Secondary outcomes for infants/children: Magnesium sulphate probably reduced severe intraventricular haemorrhage (grade 3 or 4) (RR 0.76, 95% CI 0.60 to 0.98; 5 RCTs, 5885 infants; NNTB 92, 95% CI 55 to 1102; moderate-certainty evidence) and may have resulted in little to no difference in chronic lung disease/bronchopulmonary dysplasia (average RR 0.92, 95% CI 0.77 to 1.10; 5 RCTs, 6689 infants; low-certainty evidence).

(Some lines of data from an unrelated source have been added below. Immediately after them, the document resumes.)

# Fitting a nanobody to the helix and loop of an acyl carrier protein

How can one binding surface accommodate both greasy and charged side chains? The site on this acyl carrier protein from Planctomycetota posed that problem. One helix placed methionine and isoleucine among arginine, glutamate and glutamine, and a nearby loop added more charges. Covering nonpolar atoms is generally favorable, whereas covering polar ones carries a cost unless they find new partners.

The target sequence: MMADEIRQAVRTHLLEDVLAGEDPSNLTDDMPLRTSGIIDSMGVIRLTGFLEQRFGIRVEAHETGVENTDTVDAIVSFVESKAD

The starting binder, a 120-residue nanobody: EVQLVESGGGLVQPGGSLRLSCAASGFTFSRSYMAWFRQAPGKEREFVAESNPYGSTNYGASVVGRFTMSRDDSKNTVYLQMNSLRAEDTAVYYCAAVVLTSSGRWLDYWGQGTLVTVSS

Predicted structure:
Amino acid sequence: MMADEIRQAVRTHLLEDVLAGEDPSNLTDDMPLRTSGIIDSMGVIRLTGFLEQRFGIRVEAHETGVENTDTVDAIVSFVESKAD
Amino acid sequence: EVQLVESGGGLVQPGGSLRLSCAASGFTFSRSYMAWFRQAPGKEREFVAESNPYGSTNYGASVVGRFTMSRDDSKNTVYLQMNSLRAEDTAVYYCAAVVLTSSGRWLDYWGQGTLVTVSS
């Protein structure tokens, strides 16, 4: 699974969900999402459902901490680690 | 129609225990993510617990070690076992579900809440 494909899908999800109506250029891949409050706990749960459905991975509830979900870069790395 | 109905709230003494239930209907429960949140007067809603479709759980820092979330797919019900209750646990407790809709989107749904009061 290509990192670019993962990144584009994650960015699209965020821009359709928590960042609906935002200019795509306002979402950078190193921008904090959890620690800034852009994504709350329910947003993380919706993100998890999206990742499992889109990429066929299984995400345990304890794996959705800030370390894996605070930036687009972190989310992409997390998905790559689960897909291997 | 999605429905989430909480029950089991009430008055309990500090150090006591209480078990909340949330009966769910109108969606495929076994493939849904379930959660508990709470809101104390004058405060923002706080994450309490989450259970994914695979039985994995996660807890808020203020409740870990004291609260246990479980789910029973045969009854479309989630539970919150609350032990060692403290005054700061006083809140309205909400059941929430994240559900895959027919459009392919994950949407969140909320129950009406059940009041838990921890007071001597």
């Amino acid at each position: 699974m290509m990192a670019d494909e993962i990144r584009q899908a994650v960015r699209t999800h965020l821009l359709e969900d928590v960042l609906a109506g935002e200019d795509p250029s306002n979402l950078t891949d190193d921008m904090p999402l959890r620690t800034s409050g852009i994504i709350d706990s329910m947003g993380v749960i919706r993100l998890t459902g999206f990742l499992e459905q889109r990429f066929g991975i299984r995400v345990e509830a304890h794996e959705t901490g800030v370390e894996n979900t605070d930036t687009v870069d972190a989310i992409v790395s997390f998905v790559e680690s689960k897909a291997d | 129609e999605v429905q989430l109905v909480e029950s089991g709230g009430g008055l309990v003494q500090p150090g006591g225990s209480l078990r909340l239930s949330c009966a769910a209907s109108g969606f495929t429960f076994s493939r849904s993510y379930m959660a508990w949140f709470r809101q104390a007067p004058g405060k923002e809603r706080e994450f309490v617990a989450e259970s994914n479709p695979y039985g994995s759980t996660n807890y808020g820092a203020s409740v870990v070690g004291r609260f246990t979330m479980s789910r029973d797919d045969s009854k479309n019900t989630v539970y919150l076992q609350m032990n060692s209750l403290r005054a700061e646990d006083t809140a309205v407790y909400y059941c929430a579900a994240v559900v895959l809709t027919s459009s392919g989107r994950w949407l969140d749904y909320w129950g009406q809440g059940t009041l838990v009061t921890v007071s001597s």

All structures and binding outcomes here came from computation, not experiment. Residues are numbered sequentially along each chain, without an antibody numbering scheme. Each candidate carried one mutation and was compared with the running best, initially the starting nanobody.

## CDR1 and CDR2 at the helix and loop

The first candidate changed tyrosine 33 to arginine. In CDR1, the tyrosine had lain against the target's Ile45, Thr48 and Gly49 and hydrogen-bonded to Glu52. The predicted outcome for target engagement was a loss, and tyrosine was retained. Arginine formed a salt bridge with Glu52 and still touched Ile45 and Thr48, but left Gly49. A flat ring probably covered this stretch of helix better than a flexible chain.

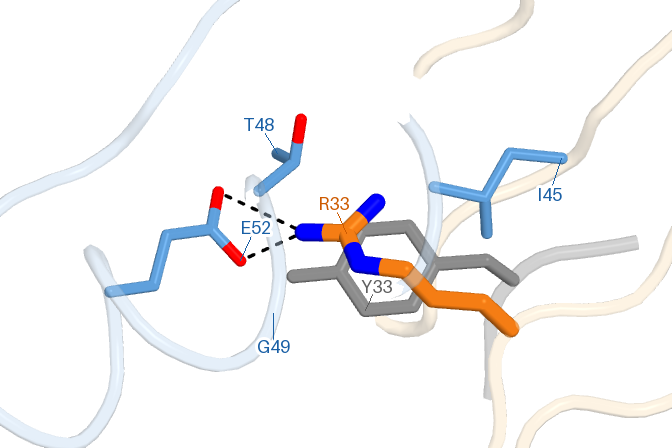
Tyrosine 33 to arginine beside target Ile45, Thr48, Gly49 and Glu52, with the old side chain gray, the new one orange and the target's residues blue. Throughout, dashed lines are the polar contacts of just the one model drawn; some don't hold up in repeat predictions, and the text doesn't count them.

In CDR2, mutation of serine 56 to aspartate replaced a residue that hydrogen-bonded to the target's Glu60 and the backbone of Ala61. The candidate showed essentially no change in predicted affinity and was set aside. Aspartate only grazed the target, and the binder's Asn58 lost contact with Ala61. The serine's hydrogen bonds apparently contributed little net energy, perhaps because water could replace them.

Primary outcomes for women: Magnesium sulphate may have resulted in little or no difference in severe maternal outcomes potentially related to treatment (death, cardiac arrest, respiratory arrest) (RR 0.32, 95% CI 0.01 to 7.92; 4 RCTs, 5300 women; low-certainty evidence). However, magnesium sulphate probably increased maternal adverse effects severe enough to stop treatment (average RR 3.21, 95% CI 1.88 to 5.48; 3 RCTs, 4736 women; moderate-certainty evidence).

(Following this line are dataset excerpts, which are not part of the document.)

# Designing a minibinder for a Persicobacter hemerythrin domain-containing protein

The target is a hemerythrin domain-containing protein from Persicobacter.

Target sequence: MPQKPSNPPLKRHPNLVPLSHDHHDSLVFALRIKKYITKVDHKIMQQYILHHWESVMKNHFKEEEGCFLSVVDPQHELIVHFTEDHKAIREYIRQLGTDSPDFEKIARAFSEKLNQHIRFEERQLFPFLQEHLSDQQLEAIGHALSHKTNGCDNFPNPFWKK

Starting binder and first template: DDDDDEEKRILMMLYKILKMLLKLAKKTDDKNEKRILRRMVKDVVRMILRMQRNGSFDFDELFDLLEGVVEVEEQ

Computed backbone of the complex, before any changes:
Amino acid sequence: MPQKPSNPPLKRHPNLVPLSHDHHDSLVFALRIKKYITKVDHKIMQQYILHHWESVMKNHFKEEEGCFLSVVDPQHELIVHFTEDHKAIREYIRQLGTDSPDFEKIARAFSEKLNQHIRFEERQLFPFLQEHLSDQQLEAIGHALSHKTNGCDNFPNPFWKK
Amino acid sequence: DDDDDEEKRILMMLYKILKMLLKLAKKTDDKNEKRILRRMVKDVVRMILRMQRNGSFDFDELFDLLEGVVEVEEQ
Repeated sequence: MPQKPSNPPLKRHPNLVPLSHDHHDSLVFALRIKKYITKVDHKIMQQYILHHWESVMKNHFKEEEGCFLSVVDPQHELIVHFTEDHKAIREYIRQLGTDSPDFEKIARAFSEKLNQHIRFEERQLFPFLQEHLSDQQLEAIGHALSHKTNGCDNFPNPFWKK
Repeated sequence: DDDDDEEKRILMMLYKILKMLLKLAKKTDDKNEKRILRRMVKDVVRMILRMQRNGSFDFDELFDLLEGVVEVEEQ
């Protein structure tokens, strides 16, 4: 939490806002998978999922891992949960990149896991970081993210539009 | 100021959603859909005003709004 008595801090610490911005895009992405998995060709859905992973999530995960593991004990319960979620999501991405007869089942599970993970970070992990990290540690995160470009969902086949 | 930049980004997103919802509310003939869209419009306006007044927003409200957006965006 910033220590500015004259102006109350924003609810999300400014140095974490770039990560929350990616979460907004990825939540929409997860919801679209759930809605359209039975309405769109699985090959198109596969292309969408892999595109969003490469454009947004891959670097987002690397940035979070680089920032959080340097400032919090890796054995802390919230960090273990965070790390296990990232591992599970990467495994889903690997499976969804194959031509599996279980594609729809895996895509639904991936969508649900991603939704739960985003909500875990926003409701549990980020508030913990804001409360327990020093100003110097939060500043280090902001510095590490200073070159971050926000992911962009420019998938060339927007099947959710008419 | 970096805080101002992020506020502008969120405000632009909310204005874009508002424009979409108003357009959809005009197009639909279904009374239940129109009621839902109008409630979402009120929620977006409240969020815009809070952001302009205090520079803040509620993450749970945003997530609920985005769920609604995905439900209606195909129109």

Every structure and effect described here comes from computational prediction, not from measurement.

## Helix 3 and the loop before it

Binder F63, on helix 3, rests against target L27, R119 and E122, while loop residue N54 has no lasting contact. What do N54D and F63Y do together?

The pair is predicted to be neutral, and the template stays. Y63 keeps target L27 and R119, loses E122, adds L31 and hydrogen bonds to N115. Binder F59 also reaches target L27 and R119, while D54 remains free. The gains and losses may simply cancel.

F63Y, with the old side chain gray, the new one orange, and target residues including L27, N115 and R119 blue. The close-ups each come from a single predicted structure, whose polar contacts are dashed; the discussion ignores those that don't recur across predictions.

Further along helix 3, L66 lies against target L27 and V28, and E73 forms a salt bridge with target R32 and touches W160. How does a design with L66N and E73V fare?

Secondary outcomes for women: Magnesium sulphate probably resulted in little to no difference in caesarean section (RR 0.96, 95% CI 0.91 to 1.02; 5 RCTs, 5861 women) and postpartum haemorrhage (RR 0.94, 95% CI 0.80 to 1.09; 2 RCTs, 2495 women) (both moderate-certainty evidence). Breastfeeding at hospital discharge and women’s views of treatment were not reported.